In recent years, crisis prevention in emerging markets has made much progress. Governments have strengthened investor confidence by enhancing data transparency and by recognizing and implementing uniform standards and codes on a growing scale.

Some emerging market nations have opened investor relations offices to establish a continuing dialogue with creditors. Furthermore, there are signs that many emerging markets are becoming more skillful at debt management.

At the international level, the financial sector assessment programmes carried out by the IMF and the World Bank are helping to improve crisis prevention.

In this process, the private sector has not been a passive observer but has actively helped to draft and implement practicable solutions. One example is the refinement of banks’ internal risk models through the incorporation of the standards and codes already mentioned.

But crisis prevention is not enough by itself; a stronger international financial system also needs better crisis management. Here, too, the private sector has not shirked its responsibility. This explicitly includes taking part in debt restructuring processes. It is only natural that private investors should bear the consequences of their investment decisions.

Effective crisis resolution calls for procedures to facilitate intensive dialogue between debtor countries and their creditors. Such dialogue would induce governments to talk to their creditors before a debt situation gets out of hand.

In the event of crisis, dialogue must turn into negotiation on debt sustainability, creditor needs and on the action to be taken by those involved – debtor governments, creditors and the international community.

Negotiation is the only way to reach acceptable compromises. It is not acceptable for borrowers to impose conditions unilaterally. The final outcome can only be debt rescheduling.

Apart from early and effective negotiations, another essential condition for successful debt restructuring is a quick and orderly administrative and legal process to implement the negotiated restructuring terms.
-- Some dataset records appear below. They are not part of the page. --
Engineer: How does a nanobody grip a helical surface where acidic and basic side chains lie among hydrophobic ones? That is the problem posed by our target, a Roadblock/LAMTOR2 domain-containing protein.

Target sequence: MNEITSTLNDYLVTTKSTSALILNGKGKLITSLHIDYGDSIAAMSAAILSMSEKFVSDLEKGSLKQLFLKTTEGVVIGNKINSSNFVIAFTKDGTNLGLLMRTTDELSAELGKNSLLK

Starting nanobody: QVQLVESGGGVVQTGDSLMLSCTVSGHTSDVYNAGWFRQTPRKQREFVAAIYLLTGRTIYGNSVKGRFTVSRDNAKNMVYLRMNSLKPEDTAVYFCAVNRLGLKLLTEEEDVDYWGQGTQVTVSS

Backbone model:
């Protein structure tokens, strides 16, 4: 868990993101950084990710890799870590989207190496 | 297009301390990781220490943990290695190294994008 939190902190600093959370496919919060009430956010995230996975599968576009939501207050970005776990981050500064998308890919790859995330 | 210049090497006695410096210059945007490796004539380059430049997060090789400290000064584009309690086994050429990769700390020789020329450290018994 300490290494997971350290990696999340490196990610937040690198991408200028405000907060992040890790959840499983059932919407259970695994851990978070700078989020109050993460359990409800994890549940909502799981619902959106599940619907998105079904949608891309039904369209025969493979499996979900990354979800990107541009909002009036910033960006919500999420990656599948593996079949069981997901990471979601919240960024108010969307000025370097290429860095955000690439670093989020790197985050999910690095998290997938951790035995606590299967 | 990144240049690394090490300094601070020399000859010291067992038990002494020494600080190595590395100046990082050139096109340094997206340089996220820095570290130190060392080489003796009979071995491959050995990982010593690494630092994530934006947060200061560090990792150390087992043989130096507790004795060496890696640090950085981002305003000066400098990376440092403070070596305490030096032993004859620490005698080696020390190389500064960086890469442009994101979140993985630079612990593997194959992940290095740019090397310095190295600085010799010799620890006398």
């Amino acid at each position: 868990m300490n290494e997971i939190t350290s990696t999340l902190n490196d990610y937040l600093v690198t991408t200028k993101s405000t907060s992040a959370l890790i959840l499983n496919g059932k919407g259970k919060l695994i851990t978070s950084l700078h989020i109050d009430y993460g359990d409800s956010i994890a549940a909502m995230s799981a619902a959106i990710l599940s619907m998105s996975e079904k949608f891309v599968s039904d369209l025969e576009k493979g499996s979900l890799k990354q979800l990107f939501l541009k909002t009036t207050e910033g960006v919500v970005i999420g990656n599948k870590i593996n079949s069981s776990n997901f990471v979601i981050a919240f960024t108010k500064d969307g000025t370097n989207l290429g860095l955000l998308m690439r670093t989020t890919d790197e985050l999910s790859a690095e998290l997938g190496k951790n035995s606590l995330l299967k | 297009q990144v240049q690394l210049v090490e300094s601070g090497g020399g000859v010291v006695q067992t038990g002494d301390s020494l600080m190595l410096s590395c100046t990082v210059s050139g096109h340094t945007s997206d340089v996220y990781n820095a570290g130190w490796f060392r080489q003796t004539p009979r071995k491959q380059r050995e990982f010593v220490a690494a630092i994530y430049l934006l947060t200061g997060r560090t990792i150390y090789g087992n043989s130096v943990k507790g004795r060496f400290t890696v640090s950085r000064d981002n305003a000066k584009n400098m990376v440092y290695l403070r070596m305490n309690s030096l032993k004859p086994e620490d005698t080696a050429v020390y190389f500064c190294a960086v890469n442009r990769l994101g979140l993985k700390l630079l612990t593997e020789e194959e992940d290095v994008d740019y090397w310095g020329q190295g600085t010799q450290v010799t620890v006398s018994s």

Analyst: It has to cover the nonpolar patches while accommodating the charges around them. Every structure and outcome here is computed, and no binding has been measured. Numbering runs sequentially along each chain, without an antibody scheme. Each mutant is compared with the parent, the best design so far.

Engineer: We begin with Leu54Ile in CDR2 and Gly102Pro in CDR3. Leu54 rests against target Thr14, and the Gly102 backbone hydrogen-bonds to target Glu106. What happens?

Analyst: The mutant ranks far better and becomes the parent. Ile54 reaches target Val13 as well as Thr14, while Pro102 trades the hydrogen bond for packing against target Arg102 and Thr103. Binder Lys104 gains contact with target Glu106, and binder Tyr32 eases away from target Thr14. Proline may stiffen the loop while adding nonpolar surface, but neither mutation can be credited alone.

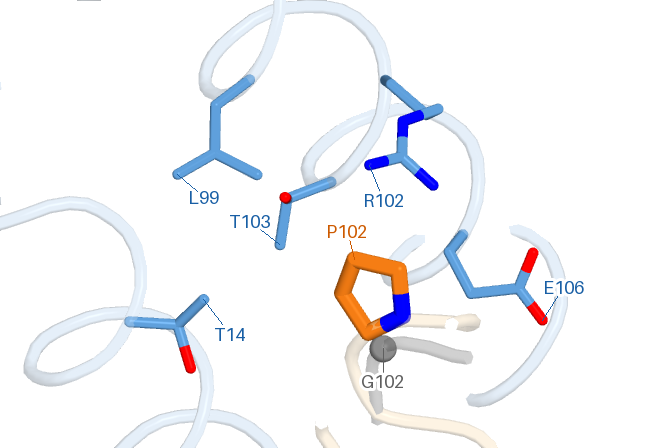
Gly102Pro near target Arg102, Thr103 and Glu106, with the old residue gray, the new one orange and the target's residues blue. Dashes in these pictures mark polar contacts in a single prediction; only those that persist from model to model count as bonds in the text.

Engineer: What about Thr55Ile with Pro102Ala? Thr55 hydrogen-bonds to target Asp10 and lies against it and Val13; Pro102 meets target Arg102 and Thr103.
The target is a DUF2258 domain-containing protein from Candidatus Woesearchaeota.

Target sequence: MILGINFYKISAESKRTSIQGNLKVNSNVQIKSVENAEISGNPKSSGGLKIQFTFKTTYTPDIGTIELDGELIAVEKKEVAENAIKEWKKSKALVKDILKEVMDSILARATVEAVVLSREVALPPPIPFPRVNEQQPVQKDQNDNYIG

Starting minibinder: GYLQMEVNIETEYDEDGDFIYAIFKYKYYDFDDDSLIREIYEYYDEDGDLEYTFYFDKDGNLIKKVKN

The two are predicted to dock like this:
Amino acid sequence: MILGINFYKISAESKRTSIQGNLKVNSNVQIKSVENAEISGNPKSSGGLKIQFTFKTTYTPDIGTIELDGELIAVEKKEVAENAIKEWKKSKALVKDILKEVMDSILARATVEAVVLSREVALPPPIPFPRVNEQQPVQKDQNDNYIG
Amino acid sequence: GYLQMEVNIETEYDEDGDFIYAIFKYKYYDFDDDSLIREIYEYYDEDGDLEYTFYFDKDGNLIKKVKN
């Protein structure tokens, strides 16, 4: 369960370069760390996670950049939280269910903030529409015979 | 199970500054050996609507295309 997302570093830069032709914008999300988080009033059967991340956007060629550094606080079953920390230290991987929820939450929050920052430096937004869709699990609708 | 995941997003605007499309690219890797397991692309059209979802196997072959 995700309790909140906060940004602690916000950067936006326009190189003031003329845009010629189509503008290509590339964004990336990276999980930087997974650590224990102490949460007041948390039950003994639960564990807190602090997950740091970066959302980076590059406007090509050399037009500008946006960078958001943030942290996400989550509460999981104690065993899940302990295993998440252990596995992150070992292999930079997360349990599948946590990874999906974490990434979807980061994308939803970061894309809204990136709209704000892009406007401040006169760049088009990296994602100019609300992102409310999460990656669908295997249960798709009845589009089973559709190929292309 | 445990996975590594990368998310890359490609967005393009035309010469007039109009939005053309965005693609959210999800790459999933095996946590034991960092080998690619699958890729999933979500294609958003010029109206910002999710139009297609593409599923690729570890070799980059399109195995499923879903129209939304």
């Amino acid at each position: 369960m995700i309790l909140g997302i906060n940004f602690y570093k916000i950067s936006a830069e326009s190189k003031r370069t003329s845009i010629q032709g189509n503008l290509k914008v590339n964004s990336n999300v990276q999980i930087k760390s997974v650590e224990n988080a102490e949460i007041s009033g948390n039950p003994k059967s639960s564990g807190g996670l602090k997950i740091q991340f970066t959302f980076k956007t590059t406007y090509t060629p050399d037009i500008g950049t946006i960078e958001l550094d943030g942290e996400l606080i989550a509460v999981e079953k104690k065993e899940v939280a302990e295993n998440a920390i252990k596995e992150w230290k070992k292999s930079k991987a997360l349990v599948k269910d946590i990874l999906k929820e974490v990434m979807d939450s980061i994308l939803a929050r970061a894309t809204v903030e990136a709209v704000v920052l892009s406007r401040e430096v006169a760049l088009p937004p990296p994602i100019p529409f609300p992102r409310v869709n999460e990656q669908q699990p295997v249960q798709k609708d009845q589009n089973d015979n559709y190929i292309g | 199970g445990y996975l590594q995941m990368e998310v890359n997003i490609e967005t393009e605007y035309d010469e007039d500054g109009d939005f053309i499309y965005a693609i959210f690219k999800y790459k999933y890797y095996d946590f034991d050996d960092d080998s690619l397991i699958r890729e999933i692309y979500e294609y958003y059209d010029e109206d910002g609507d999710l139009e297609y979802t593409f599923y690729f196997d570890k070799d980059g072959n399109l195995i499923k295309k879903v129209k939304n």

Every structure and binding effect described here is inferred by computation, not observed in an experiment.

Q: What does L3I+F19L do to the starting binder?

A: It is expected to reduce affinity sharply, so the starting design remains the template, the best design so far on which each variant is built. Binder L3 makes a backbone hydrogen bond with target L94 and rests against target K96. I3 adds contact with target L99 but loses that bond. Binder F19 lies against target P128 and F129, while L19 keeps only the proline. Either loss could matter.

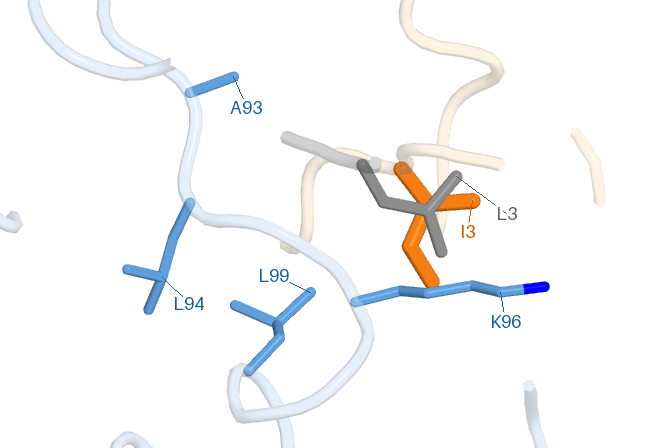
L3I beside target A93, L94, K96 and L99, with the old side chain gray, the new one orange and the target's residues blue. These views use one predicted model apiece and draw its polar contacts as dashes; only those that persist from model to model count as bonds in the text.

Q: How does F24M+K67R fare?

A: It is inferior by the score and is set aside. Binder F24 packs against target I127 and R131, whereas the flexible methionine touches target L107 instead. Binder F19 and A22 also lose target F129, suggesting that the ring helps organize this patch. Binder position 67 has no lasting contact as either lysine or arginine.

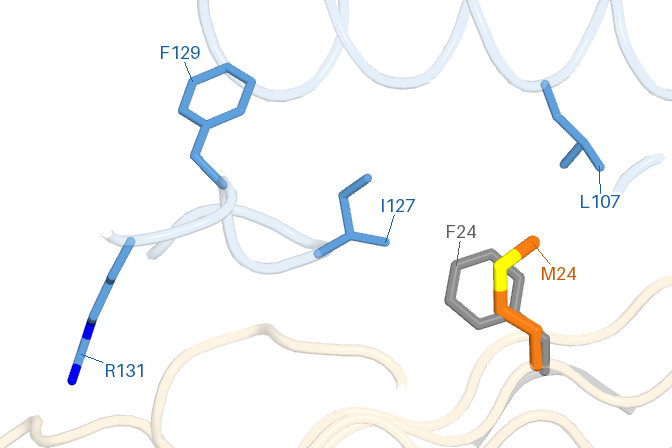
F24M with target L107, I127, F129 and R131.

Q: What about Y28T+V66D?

This is in the interests of borrowers and creditors.

A key element of a contractual approach to debt restructuring, which is supported by the action plans of both the Institute of International Finance and the G7 nations, is the collective action clause (CAC) in bond contracts.

CACs – which have been part of bond contracts in UK law since the end of the 19th century – are a market-based, private-sector tool for effectively resolving various problems that could impede the debt rescheduling process.

There is broad consensus today that CACs should become a global market standard. This is in response to the fundamental shift away from syndicated loans and towards bonds in the financing structure of emerging market countries in recent years.

With the growing use of bonds, the number, diversity and anonymity of creditors have also increased substantially. This poses the problem of coordinating divergent interests and, consequently, creates the risk of a necessary debt restructuring being delayed.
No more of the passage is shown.